Assigned task
Every line from the first in the listing below to the line containing "structure tokens, strides" is to be repeated exactly, and no line past it.

Material for this exercise
-.-.-
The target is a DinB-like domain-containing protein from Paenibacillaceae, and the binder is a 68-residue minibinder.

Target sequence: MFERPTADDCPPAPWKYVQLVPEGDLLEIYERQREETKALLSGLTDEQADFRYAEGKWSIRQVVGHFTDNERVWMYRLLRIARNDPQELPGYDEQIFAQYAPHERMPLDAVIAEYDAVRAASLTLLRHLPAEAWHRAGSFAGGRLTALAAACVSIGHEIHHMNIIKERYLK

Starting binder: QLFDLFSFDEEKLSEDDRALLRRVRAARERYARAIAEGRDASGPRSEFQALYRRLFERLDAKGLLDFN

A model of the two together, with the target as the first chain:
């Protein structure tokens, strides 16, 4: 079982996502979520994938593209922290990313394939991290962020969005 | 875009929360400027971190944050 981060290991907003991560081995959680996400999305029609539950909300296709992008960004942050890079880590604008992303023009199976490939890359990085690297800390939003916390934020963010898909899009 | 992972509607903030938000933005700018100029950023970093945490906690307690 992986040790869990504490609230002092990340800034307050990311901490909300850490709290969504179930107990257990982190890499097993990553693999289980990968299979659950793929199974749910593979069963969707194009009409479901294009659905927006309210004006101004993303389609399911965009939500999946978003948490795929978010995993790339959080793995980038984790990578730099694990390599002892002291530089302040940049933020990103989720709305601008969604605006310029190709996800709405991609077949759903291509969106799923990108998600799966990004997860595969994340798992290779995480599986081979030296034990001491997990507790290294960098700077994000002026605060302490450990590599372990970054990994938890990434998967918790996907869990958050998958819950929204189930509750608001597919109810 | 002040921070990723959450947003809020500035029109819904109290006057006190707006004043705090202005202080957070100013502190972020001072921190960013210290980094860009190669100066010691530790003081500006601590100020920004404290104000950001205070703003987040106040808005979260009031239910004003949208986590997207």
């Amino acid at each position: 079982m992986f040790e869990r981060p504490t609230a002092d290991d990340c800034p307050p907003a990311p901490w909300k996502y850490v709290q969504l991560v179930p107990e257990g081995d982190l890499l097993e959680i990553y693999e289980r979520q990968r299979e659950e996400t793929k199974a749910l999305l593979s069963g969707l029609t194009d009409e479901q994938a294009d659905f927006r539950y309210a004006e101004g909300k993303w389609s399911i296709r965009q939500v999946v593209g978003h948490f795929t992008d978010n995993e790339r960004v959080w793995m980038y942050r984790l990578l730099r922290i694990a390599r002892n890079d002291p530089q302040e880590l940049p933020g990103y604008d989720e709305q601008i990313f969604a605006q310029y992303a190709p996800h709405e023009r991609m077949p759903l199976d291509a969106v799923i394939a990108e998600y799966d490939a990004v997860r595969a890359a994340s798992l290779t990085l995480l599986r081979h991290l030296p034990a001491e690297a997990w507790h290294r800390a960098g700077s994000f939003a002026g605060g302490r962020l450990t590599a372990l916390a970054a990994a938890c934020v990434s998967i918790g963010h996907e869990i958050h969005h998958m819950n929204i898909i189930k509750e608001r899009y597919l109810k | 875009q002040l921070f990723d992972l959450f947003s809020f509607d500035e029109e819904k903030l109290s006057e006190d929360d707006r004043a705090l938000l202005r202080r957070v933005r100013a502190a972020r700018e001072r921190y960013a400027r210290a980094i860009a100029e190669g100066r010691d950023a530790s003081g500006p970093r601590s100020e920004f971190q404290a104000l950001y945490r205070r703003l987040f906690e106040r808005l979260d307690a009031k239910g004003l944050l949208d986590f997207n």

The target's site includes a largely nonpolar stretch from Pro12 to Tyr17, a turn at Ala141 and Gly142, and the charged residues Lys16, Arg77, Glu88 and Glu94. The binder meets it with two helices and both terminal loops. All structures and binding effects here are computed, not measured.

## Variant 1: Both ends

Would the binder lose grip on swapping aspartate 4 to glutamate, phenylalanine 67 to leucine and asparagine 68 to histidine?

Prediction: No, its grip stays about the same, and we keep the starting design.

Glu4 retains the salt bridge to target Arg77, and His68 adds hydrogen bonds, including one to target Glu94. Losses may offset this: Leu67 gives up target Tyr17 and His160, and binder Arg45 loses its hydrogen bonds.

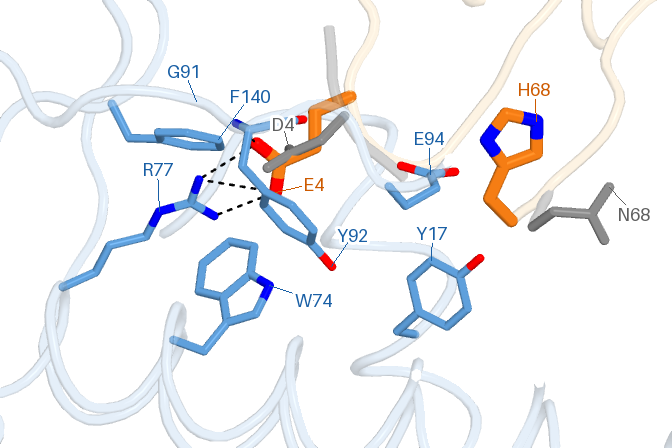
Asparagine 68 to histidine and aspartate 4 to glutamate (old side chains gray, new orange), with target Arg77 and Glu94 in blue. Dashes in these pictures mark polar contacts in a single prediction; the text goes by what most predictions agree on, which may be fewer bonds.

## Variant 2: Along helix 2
-.-.-
Result
The target is a DinB-like domain-containing protein from Paenibacillaceae, and the binder is a 68-residue minibinder.

Target sequence: MFERPTADDCPPAPWKYVQLVPEGDLLEIYERQREETKALLSGLTDEQADFRYAEGKWSIRQVVGHFTDNERVWMYRLLRIARNDPQELPGYDEQIFAQYAPHERMPLDAVIAEYDAVRAASLTLLRHLPAEAWHRAGSFAGGRLTALAAACVSIGHEIHHMNIIKERYLK

Starting binder: QLFDLFSFDEEKLSEDDRALLRRVRAARERYARAIAEGRDASGPRSEFQALYRRLFERLDAKGLLDFN

A model of the two together, with the target as the first chain:
């Protein structure tokens, strides 16, 4: 079982996502979520994938593209922290990313394939991290962020969005 | 875009929360400027971190944050 981060290991907003991560081995959680996400999305029609539950909300296709992008960004942050890079880590604008992303023009199976490939890359990085690297800390939003916390934020963010898909899009 | 992972509607903030938000933005700018100029950023970093945490906690307690 992986040790869990504490609230002092990340800034307050990311901490909300850490709290969504179930107990257990982190890499097993990553693999289980990968299979659950793929199974749910593979069963969707194009009409479901294009659905927006309210004006101004993303389609399911965009939500999946978003948490795929978010995993790339959080793995980038984790990578730099694990390599002892002291530089302040940049933020990103989720709305601008969604605006310029190709996800709405991609077949759903291509969106799923990108998600799966990004997860595969994340798992290779995480599986081979030296034990001491997990507790290294960098700077994000002026605060302490450990590599372990970054990994938890990434998967918790996907869990958050998958819950929204189930509750608001597919109810 | 002040921070990723959450947003809020500035029109819904109290006057006190707006004043705090202005202080957070100013502190972020001072921190960013210290980094860009190669100066010691530790003081500006601590100020920004404290104000950001205070703003987040106040808005979260009031239910004003949208986590997207």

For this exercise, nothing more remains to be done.